“From where I sit, this is really the moment for work like ours to do the safeguarding of abortion access at the state, city, and county levels. Because if Roe is to be overturned, which all signs point to, then really the fight is going to be at the local level. And we are preparing to not just engage in that fight, but actually win. And to do that in the South is especially powerful,” Coffman says
Sister Song, a reproductive organization that works with Amplify, is currently embroiled in a lawsuit against Gov. Brian Kemp over House Bill 481, Georgia’s version of a “fetal heartbeat bill.” HB 481 bans abortions once cardiac activity has been detected—usually at about six weeks gestation. The bill was ruled unconstitutional under the Georgia courts, but Kemp appealed it, and it’s currently tied up in court.
Coffman says that if Roe is overturned, HB 481 would likely become law. And as bad as a six-week ban on abortion sounds, there are states like Oklahoma and Texas with vigilante or bounty laws that enlist the help of civilians to enforce strict bans. Many copycat bills criminalize folks who try to leave the state to seek an abortion. As many as 35 similar laws have been drafted in other states, from abortion to book bans to gun control.
In order to protect Georgia from being as extreme as other states, Coffman says Amplify is working with a proactive agenda and introducing the Reproductive Freedom Act into the upcoming legislative session. Coffman says the Act would “repeal all existing abortion bans in Georgia and affirm abortion as a right and prevent folks from being criminalized for pregnancy-related decisions.” She also admits that it’s ambitious, if not wholly realistic, to get such a piece of legislation through in a Southern state.
The cost of an abortion is around $500. No insurance company on the Affordable Care Act’s health insurance exchange covers the procedure. So you can imagine who is most impacted: Black, brown, rural, and low-income people.
“There’s a broader issue of access to comprehensive reproductive health care by certain populations. So when we’re talking about not having access to contraception or regular OB-GYN care, then you are more likely to have unplanned pregnancies. It creates this system and cycle where folks who most need access to preventative care and comprehensive reproductive health care don’t have access to it, then need to seek abortion care, and then struggle to access it and get criminalized or otherwise stigmatized,” Coffman says.
Coffman points out that we can’t talk about reproductive justice without also talking about America’s history of reproductive violence and ongoing efforts to control the bodies of Black women, femmes, and people of color.
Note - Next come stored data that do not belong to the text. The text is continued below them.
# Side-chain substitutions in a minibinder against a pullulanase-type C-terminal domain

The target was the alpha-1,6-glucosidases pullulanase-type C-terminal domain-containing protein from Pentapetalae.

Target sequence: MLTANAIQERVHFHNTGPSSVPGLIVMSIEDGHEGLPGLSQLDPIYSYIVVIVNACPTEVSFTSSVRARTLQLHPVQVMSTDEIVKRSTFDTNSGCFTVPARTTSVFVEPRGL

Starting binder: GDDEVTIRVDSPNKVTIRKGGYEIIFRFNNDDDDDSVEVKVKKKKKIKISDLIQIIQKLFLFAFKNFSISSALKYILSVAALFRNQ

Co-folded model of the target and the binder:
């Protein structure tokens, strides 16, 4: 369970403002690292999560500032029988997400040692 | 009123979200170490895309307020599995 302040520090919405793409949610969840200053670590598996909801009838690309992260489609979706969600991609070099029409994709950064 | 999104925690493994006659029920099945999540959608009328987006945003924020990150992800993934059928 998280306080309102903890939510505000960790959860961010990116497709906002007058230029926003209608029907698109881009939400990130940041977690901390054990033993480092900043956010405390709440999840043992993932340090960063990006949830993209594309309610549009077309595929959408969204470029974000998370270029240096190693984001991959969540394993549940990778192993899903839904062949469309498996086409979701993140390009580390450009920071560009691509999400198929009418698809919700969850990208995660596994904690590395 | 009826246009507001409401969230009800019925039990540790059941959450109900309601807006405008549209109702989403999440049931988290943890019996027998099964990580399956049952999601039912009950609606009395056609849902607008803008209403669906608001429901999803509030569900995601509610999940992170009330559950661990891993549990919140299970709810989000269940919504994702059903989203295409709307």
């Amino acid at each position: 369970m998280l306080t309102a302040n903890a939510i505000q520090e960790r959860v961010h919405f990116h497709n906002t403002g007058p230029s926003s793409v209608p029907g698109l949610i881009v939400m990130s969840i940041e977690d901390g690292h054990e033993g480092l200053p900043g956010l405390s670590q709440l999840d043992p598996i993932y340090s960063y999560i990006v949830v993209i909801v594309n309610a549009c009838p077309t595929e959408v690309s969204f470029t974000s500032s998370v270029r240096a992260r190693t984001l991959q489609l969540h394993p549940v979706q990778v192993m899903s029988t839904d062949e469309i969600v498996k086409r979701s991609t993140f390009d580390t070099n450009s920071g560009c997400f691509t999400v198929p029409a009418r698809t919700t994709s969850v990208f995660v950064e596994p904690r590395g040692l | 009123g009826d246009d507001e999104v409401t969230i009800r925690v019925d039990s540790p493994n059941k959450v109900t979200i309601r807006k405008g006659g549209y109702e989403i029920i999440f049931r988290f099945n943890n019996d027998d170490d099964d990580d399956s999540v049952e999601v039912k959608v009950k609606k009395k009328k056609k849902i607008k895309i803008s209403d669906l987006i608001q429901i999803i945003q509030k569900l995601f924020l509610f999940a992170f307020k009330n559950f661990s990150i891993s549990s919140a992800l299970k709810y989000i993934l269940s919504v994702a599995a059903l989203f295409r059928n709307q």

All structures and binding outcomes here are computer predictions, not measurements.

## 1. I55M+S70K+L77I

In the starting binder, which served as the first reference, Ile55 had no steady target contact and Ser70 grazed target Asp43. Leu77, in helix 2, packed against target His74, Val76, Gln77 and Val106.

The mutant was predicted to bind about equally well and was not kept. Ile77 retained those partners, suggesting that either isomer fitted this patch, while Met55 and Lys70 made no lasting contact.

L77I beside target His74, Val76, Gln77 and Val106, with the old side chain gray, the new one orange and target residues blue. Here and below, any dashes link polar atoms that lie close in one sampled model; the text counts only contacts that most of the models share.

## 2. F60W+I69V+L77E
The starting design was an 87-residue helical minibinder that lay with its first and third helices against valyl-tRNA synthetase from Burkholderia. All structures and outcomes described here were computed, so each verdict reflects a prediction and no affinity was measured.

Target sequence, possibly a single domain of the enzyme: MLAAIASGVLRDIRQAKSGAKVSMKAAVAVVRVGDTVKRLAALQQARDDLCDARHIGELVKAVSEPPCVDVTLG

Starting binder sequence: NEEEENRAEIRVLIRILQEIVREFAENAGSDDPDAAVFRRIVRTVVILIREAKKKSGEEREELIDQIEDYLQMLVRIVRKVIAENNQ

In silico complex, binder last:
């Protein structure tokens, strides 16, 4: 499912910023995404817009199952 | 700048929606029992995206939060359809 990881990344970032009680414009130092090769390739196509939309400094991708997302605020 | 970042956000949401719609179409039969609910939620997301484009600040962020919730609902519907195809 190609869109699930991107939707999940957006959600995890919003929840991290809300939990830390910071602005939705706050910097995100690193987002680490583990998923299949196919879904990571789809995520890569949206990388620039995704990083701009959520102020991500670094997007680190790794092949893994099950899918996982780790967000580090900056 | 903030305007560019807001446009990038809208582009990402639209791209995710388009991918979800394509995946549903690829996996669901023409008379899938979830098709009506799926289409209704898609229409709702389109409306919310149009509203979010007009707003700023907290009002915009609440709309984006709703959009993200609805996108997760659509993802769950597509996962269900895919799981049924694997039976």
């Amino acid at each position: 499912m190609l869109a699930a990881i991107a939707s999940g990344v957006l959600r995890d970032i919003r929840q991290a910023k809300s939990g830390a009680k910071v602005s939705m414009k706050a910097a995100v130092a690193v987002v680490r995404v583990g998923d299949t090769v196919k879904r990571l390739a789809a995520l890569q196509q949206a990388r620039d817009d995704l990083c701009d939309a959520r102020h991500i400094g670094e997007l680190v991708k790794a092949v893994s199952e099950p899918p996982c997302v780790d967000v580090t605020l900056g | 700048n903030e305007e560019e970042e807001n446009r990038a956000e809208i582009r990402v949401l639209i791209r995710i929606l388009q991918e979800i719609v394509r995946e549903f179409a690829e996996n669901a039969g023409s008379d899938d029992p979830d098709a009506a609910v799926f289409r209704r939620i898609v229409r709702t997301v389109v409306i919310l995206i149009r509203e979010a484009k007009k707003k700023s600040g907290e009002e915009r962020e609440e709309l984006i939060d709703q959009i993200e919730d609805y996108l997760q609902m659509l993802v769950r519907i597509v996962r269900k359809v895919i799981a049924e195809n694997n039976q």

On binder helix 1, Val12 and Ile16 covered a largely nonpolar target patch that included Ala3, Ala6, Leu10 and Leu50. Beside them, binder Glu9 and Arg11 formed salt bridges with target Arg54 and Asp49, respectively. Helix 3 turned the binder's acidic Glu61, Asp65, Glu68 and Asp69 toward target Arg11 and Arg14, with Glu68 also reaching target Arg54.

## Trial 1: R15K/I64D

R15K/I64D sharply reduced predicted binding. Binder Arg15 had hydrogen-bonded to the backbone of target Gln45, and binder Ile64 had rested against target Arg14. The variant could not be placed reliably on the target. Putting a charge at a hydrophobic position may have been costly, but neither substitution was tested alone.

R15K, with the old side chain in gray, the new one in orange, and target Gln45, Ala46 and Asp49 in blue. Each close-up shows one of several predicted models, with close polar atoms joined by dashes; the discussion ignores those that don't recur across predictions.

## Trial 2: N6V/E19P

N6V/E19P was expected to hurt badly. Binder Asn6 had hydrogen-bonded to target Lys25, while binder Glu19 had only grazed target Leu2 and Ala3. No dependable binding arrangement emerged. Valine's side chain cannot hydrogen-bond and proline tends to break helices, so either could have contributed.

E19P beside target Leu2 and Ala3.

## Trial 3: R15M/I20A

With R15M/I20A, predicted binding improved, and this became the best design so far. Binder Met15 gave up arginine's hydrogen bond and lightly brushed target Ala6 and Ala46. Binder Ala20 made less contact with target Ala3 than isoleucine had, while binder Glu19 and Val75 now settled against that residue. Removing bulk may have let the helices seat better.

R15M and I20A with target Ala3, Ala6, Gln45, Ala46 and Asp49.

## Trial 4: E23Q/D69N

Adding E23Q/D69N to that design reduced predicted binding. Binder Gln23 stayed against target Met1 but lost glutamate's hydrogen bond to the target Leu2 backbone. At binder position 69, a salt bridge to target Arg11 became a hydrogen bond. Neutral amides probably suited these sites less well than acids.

“When we talk about maternal mortality, Black women are still dying at three times a higher rate than their white counterparts. There’s something more there. And abortion care is part of maternal health care,” Coffman says.
Amplify is also working on a city-funded abortion fund in Atlanta, which would provide money to constituents and residents who have to leave the state for an abortion, to combat misinformation spread by fake abortion clinics, and to offer protection for existing clinics. Coffman says it would be similar to an existing fund called Access Reproductive Care (ARC) Southeast, which serves six states in the South but is based in Atlanta. Coffman sits on ARC’s board.
Prior to her work at Amplify, Coffman worked with Ipas, a global reproductive justice organization with partners across Africa, Asia, and the Americas. Although she was quick to acknowledge the colonialism and neoliberalism of working internationally, many countries are more progressive than the U.S. when it comes to abortion access.
“It’s really surprising. For example, Bangladesh permits menstrual regulation or bringing back your period up until I believe it’s twelve weeks. So under the religious interpretation of Islam, and when life begins, they writ large permit menstrual regulation up to twelve weeks. And so that’s a great example of a country where you wouldn’t assure that they have more access to abortion care than many states here,” Coffman says.
Coffman says that despite the near guarantee that Roe will be overturned in the months to come, she finds hope in community and the collaborative work she does. She also recently had a baby and has found that that’s the other side of the reproductive justice fight.
“We are always fighting the fight for abortion, access to create secure and safe communities, combating police violence, and combating other systemic violence. But the reason we’re doing that is for that joy and opportunity for us to build families and create communities. And I think the more we lift up that and show the positives, the more we’re going to be fueled for this enduring fight.”
And what an enduring fight we’re all in.
The Good Fight is a series spotlighting progressive activists battling injustice in communities around the nation. These are the folks who typically work to uplift those who are underserved and brutalized by a system that dismisses or looks to erase them and their stories.